Sweet Little Old Lady: "Is there a problem, officer?"
Cop: "Ma'am, you were speeding."
Sweet Little Old Lady: "Oh! I see."
Cop: "May I see your driver's license, please?"
Sweet Little Old Lady: "I'd give it to you, but I don't have one."
Cop: "Don't have one?"
Sweet Little Old Lady: "Lost it four times for drunk driving."
Cop: "I see. May I see your vehicle registration papers, please?"
Sweet Little Old Lady: "I can't do that."
Cop: "Why not?"
Sweet Little Old Lady: "I stole this car."
Cop: "Stole it?"
Sweet Little Old Lady: "Yes, and I killed and hacked up the owner."
Cop: "You what?"
Sweet Little Old Lady: "His body parts are in plastic bags in the trunk, if you want to see."
The cop looks at the sweet little old lady and slowly backs away to his car and calls for backup. Within minutes, five police cars circle the car. A senior officer slowly approaches the car, clasping his half-drawn gun.
Cop 2: "Ma'am, could you step out of your vehicle, please?"
The sweet little old lady steps out of her vehicle.
Sweet Little Old Lady: "Is there a problem, sir?"
Cop 2: "One of my officers told me that you have stolen this car and murdered the owner."
Sweet Little Old Lady: "Murdered the owner?"
Cop 2: "Yes. Could you open the trunk of your car, please?"
The sweet little old lady opens the trunk, revealing nothing but an empty trunk.
Cop 2: "Is this your car, ma'am?"
Sweet Little Old Lady: "Yes, here are the registration papers."
Cop 2: "One of my officers says that you do not have a driver's license."
The sweet little old lady digs into her handbag, pulls out a clutch purse, and hands it to the officer.
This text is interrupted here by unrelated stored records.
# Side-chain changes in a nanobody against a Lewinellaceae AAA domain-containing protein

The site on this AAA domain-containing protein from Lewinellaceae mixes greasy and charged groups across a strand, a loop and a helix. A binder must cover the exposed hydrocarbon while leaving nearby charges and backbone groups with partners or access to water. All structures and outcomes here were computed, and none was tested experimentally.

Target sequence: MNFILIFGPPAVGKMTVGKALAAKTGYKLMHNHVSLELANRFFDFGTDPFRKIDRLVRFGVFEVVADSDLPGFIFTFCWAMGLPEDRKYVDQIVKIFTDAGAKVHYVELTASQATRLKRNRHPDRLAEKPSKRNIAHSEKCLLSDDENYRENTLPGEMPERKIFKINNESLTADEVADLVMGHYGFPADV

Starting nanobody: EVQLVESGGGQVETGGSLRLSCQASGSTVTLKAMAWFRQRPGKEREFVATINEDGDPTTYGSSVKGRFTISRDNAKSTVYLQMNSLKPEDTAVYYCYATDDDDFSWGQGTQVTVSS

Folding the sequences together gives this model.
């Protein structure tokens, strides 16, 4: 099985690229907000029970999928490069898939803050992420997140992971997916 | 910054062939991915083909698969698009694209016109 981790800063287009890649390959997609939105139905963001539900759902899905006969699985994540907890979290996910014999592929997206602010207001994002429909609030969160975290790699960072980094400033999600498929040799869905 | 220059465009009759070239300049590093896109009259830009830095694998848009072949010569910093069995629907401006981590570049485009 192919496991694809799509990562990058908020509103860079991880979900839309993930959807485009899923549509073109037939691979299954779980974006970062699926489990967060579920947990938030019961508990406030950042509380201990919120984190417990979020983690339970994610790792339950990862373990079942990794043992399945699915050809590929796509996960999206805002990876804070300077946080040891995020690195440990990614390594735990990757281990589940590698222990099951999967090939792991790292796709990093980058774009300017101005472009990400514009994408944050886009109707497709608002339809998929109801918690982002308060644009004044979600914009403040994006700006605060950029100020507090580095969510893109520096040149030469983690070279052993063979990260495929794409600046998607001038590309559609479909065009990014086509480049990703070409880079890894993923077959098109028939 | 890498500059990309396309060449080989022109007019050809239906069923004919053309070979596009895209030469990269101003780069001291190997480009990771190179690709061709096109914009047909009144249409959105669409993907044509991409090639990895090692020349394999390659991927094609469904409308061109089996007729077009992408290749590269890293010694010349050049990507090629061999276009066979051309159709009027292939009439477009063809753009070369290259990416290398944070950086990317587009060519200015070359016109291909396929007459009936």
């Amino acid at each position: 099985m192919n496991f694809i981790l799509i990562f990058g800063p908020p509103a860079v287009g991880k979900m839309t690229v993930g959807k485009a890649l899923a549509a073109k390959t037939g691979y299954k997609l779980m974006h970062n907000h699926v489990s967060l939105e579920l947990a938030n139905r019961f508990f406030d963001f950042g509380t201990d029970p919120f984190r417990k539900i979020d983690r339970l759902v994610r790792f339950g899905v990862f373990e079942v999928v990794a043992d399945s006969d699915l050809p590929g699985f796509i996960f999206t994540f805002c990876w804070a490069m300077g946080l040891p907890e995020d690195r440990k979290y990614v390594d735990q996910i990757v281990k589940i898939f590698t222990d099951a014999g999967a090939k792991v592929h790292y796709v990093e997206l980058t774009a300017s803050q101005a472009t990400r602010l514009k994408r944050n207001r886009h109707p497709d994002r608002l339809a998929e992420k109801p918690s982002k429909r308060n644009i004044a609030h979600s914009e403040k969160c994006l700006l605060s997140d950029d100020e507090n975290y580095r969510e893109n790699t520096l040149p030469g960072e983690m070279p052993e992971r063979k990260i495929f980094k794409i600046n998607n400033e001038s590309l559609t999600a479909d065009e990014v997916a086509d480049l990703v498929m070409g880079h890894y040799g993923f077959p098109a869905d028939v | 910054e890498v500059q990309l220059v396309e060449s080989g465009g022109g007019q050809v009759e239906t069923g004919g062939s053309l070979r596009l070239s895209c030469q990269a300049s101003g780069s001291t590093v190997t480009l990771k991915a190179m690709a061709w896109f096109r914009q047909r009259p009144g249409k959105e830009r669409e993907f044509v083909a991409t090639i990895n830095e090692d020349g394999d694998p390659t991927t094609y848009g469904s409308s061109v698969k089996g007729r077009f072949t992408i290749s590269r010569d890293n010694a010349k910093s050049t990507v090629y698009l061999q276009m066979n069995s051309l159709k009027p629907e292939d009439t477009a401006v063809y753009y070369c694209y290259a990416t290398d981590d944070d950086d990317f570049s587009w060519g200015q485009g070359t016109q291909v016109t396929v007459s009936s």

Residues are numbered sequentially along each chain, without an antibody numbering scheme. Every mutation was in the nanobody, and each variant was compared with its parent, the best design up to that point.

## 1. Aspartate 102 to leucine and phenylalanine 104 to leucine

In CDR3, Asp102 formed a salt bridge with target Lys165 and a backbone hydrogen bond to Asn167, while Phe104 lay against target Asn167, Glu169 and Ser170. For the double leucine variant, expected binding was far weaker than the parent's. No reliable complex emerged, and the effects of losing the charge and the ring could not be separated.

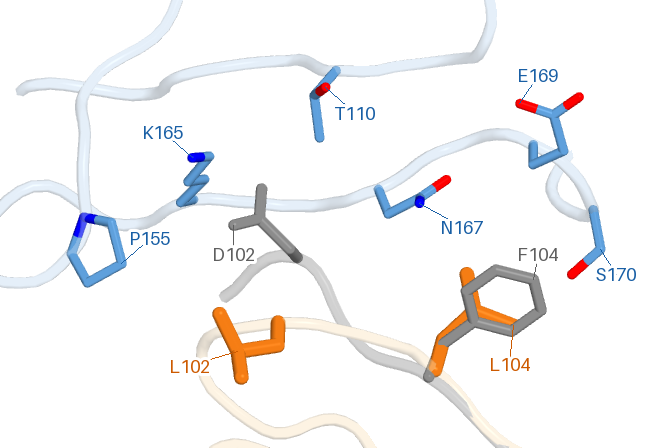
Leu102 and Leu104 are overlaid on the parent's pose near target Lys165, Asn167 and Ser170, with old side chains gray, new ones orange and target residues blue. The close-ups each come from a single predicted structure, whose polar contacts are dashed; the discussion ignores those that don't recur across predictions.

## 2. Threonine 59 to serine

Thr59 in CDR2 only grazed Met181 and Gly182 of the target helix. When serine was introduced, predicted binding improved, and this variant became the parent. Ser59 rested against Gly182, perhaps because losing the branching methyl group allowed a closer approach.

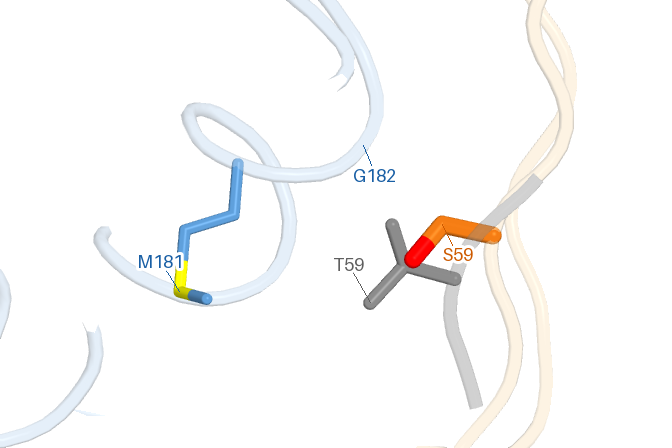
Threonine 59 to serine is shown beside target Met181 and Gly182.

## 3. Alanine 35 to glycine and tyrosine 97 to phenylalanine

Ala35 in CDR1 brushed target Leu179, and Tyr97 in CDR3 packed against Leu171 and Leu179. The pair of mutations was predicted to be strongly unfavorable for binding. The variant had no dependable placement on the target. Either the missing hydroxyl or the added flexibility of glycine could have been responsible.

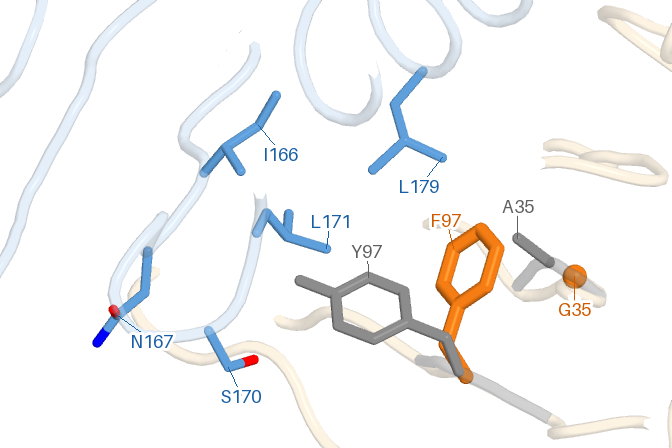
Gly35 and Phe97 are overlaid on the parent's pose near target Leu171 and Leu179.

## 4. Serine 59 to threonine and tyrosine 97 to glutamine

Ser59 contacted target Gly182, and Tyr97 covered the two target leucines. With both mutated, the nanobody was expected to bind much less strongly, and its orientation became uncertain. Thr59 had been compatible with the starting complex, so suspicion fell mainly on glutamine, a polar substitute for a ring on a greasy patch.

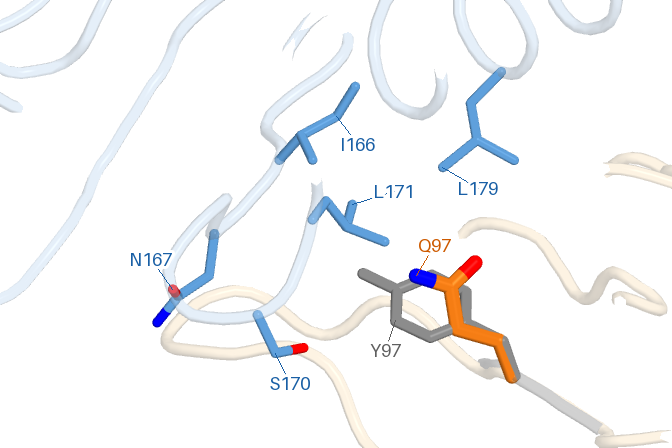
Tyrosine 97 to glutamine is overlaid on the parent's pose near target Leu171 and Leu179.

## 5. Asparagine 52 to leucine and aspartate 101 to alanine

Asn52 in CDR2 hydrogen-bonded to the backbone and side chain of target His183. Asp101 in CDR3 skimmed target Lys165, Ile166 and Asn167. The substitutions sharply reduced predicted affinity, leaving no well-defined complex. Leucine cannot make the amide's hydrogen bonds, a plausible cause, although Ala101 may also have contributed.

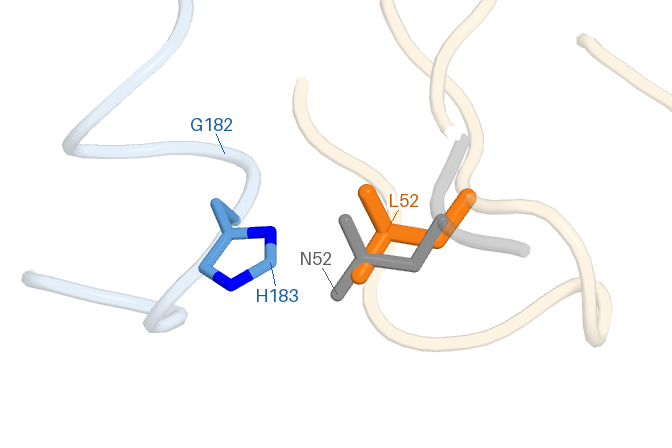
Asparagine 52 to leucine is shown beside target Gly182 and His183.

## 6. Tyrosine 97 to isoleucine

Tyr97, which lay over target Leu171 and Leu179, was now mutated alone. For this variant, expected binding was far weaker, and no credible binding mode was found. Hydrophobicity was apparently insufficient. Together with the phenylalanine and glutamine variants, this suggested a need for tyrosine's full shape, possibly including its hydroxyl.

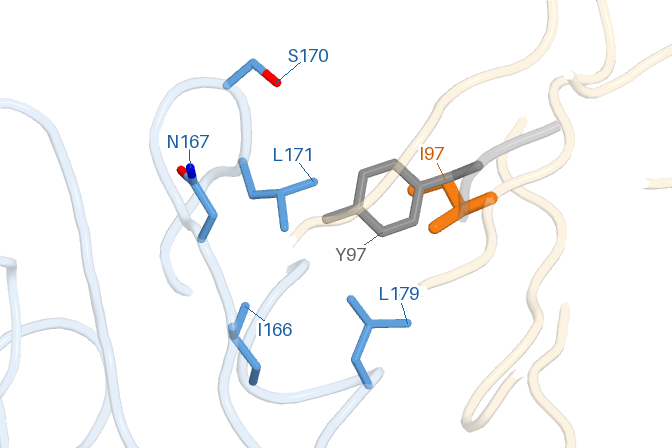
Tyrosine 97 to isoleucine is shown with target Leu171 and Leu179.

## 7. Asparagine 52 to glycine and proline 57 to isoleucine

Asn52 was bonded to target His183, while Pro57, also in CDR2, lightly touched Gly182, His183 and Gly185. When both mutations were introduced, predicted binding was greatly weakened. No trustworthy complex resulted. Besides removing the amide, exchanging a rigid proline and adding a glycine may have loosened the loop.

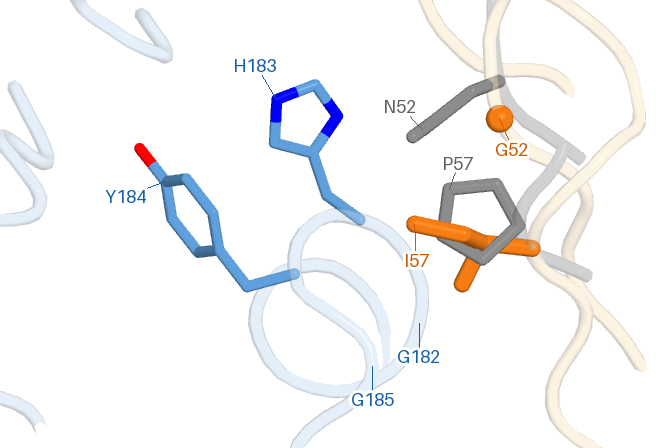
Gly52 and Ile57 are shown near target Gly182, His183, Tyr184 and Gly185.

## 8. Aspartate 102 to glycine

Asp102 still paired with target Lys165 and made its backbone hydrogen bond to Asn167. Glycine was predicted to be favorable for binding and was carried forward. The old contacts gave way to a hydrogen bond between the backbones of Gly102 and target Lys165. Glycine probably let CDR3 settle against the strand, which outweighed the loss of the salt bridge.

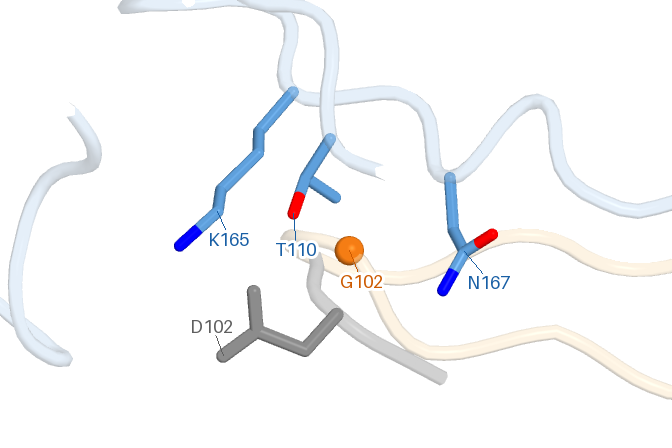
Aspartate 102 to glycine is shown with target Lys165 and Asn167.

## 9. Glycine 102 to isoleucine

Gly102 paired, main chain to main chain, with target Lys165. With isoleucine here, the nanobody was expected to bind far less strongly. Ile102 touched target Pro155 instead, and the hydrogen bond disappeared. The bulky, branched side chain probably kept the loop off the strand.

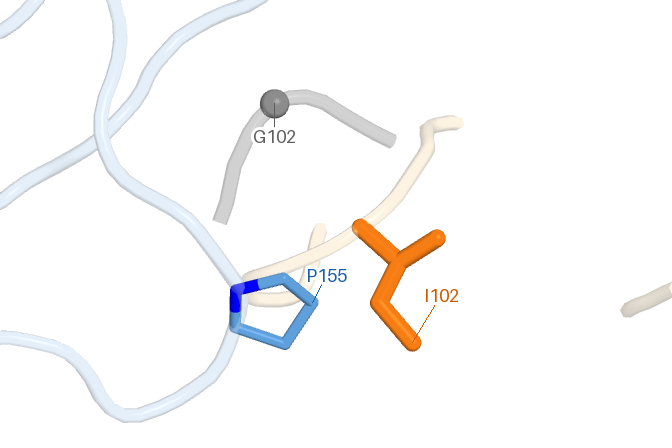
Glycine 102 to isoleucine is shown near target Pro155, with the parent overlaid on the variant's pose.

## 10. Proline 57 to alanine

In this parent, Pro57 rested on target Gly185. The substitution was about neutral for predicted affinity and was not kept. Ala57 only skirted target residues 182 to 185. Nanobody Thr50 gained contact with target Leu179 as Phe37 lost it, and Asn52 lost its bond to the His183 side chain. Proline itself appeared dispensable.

The officer snaps open the clutch purse and examines the driver's license. He looks puzzled.
Cop 2: "Thank you, ma'am, one of my officers told me you didn't have a license, that you stole this car, and that you murdered and hacked up the owner."
Sweet Little Old Lady: "Bet you the lying S.O.B. told you I was speeding, too!"